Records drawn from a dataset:

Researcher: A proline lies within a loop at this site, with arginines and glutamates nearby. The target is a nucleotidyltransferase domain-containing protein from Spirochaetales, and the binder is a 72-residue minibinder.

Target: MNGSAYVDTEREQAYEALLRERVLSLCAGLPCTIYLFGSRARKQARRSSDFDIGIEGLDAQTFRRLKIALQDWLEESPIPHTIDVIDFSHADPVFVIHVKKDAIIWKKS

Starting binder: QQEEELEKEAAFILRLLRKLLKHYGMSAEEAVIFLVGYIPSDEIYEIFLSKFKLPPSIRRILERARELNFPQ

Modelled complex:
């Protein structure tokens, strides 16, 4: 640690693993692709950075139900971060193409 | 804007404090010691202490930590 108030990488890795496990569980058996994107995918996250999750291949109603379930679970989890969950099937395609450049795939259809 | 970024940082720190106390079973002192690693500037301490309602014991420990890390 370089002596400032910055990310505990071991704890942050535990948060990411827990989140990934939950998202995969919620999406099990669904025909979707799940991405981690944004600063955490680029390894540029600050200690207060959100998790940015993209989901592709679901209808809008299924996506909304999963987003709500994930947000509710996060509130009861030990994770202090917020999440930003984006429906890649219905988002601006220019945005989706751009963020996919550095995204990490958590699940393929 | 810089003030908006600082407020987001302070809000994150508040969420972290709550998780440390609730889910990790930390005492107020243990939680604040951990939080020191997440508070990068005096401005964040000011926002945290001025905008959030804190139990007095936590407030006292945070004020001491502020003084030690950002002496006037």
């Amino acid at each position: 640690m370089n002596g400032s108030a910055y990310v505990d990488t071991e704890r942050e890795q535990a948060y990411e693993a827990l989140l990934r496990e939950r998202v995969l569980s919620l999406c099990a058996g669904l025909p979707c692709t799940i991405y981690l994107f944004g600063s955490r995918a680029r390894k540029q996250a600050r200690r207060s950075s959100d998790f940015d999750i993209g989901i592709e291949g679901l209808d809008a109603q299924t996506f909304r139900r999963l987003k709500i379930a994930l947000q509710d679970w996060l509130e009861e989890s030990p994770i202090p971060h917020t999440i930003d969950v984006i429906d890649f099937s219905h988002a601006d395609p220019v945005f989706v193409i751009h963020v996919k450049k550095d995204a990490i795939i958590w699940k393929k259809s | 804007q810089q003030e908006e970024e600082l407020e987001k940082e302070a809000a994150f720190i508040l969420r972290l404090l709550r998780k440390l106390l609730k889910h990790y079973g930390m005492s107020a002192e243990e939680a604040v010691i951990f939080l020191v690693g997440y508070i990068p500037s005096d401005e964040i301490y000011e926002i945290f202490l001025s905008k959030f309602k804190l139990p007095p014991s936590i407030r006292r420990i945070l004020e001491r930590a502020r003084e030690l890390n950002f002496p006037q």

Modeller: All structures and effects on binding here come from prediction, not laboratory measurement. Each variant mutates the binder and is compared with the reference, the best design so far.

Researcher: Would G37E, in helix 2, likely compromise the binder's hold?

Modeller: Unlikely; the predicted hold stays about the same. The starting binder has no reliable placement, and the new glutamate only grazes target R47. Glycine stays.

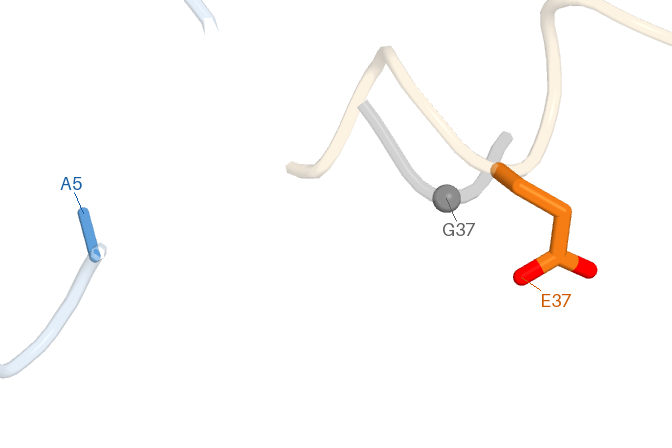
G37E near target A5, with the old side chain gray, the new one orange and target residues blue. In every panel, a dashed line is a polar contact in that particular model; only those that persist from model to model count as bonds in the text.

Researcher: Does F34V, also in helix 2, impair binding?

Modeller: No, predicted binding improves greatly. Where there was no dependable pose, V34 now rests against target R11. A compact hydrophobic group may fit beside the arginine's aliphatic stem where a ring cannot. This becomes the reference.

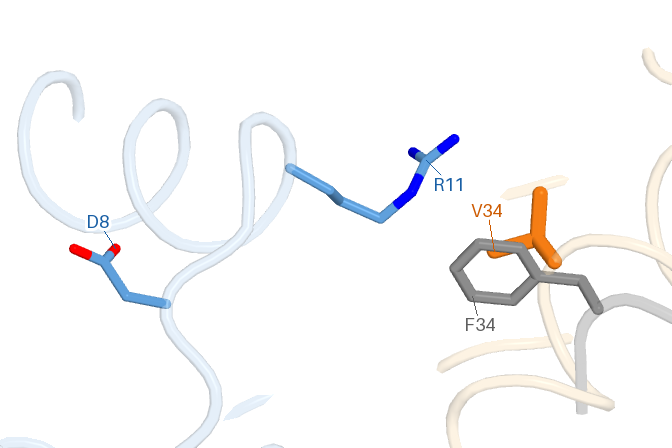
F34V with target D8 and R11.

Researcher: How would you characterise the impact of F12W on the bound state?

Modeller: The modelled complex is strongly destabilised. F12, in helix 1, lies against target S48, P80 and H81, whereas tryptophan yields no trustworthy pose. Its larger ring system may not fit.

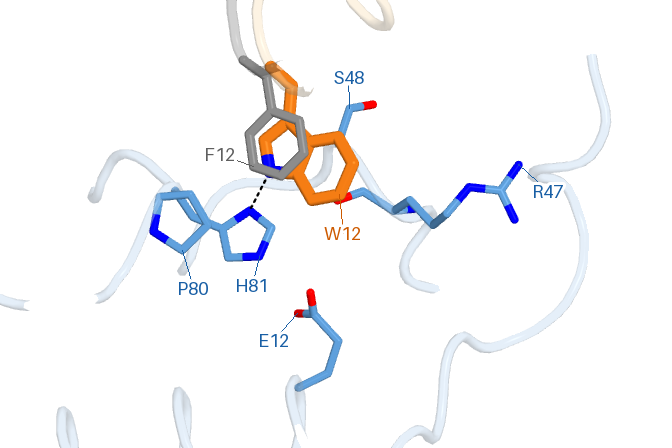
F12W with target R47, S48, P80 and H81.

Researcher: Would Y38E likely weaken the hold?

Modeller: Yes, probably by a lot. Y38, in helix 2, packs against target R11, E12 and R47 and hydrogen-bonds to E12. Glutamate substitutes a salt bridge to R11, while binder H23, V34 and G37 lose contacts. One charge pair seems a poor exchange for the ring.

What the task requires:
Across the entries above, count the lines with the word "only" and report that count by itself.

Output:
2